— Die ökologische Bestattung vermindert die Umweltbelastung auf einige unserer wichtigsten Ressourcen; Wasser; Luft und Erde, sagt Susanne Wiigh-Mäsak, Biologin und Verantwortliche für Promessa Organic AB.
— Gleichzeitig gibt sie vermehrte Einsichten über den biologischen Kreislauf und ein großes Verständnis und Respekt für das Leben auf der Erde.
— Der Ausgangspunkt für die ökologische Bestattungsform besteht darin, daß der Körper als ein organisches, geruchfreies und hygienisches Pulver aufbewahrt wird. Durch diese Methode, vor allem den eventuellen Quecksilber abzutrennen, sinkt die Umweltbelastung erheblich im Vergleich mit den heutigen Bestattungsformen.
— Die Verwendung von Kryotechnik in diesem Prozess vermindert den Einfluss der Luft, die wir einatmen, weil keine Rauchgase und kein Quecksilber frei gelassen wird. Besonders der Auslaß von Quecksilber ist ein ernsthaftes Problem, das man nicht zufriedenstellend lösen kann, trotz umfassender technischer Entwicklung. Auch der Treibhauseffekt, der im gleichen Maße mit der Verwendung von fossilen Brennstoffen zunimmt, wird durch Verwendung von flüssigem Stickstoff vermindert. Der umfassende Verbrauch von Formalin, die sogenannte Balsamierung, wird ganz bei einer ökologischen Bestattung weggelassen.
— Die Bestattung geschieht in der oberen humusbildenden Erde. Dort befindet sich der wichtige Sauerstoff und die fleißigen Zersetzer, die Mikroorganismen, die die Grundlage unserer Existenz sind und gleichzeitig eine Voraussetzung dafür, daß ein Zersetzungsprozess zustande kommen kann.

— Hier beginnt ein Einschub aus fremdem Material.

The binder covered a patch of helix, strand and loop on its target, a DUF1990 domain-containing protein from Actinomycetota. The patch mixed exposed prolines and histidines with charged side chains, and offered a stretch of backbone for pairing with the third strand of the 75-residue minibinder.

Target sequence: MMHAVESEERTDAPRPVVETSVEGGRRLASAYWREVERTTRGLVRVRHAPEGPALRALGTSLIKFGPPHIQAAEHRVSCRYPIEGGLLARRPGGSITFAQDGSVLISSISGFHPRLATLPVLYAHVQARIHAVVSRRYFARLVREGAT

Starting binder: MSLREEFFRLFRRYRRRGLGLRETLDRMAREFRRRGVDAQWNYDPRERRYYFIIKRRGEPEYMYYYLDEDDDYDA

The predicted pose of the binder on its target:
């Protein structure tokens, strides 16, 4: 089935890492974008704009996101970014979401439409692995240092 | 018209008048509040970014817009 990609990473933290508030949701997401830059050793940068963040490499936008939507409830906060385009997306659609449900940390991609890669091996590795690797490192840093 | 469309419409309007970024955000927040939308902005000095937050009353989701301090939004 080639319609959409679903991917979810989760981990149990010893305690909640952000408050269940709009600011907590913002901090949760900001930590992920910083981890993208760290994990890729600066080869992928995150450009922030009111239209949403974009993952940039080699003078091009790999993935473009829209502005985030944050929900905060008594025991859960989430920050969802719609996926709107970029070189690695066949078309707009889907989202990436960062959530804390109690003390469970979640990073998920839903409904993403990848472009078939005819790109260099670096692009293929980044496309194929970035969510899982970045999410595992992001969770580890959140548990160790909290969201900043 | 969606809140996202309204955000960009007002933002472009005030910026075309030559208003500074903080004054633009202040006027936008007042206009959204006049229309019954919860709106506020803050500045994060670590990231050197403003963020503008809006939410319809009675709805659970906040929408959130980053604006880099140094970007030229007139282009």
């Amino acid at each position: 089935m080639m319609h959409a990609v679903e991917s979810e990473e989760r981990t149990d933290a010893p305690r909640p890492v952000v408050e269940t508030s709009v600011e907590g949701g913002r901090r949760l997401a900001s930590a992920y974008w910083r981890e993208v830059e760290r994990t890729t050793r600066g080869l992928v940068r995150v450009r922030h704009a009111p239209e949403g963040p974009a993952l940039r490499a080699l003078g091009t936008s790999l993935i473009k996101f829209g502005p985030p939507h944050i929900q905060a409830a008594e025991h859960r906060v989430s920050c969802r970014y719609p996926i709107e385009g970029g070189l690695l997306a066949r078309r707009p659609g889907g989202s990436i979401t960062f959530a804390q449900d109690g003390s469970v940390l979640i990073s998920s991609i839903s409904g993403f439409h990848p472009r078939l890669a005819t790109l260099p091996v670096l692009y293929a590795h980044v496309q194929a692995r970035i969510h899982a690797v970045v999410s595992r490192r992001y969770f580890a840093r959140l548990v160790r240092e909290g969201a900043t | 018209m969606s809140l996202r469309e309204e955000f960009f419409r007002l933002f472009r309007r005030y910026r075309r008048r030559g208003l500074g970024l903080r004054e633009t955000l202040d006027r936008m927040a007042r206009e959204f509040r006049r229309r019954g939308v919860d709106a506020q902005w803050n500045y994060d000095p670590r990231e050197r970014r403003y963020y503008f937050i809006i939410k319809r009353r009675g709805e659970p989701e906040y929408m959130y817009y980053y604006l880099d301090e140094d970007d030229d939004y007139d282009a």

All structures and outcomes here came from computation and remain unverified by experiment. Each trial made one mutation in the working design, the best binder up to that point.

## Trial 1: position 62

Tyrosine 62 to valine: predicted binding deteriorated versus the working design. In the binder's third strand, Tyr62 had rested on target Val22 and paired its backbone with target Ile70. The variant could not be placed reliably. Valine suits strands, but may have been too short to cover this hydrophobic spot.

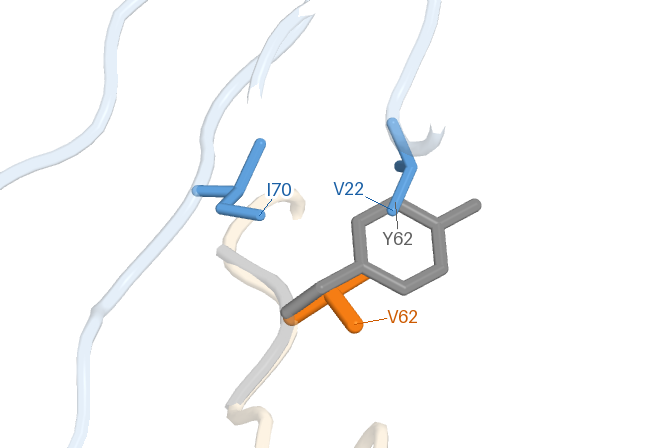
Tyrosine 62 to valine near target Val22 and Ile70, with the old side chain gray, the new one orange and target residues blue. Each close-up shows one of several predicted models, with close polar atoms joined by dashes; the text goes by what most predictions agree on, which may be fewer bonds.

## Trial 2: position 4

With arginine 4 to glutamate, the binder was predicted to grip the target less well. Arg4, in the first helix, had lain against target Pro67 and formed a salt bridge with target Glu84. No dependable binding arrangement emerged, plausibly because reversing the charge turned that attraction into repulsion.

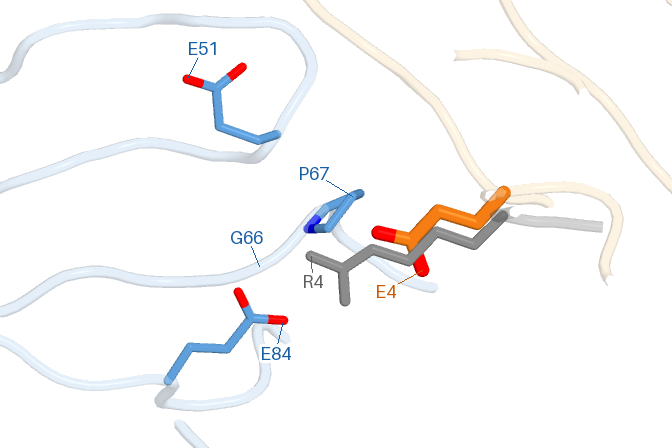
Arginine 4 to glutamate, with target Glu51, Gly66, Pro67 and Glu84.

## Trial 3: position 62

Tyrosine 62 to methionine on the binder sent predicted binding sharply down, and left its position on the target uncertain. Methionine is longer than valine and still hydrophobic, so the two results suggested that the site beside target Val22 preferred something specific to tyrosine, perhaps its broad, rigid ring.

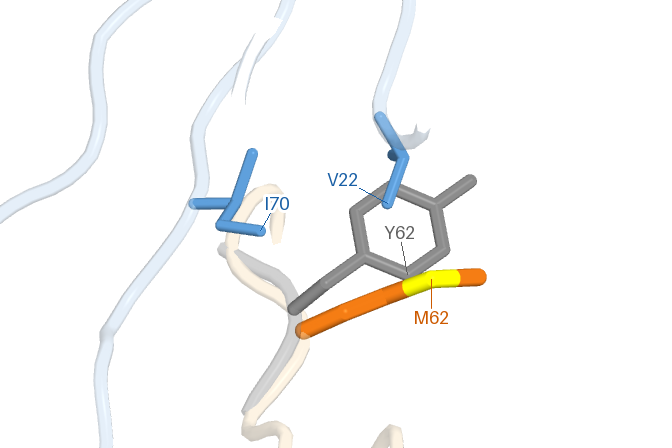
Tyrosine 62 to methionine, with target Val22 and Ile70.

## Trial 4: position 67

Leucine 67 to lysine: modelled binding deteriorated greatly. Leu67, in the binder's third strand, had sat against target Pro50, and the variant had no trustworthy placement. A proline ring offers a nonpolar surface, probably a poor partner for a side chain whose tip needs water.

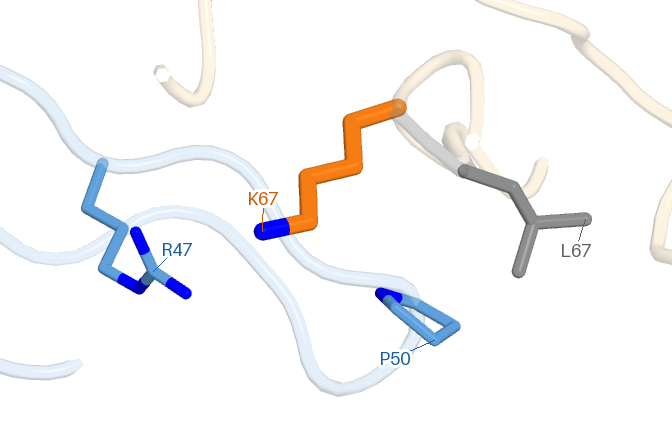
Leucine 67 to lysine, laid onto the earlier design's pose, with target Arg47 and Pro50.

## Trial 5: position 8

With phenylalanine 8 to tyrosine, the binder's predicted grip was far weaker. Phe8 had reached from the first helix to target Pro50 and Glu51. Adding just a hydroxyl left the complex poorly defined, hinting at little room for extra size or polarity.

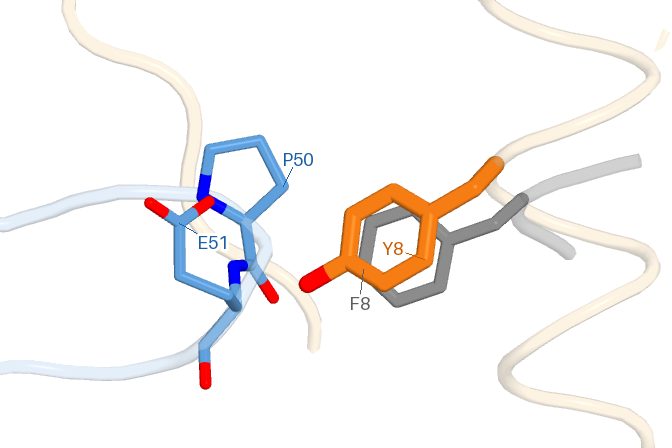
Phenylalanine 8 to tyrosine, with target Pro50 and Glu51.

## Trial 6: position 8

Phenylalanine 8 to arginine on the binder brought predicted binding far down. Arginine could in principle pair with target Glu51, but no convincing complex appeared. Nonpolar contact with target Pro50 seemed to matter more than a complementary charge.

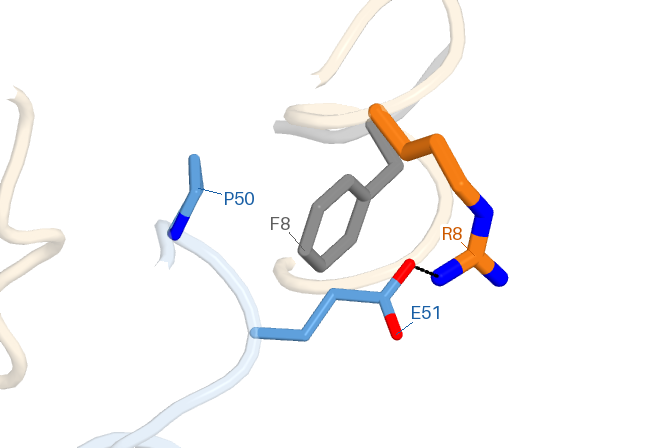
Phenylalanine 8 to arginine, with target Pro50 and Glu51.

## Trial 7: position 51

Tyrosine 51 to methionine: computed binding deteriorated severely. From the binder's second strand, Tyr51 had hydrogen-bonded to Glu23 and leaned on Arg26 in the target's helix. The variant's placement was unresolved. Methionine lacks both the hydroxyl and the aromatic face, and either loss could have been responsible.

— Der Sarg und dessen Inhalt wird innerhalb von 6-12 Monaten zu Humus umwandelt und wird dadurch ein wertvoller Beitrag zu der lebenden Erde. Deshalb gibt es keine zusätzliche Überdüngung von den Meeren durch Flussläufe und Abflußwasser, gleichzeitig wird das lebenswichtige Trinkwasser geschont. Weil das Pulver keine Umweltschäden mit sich bringt, müsste eine Bestattung auf einem Platz Ihrer Wahl möglich sein, z.B. zu Hause im Anschluß zum Elternhaus oder einem anderen Platz mit gefühlsmässiger Anbindung an den Toten und deren Angehörige.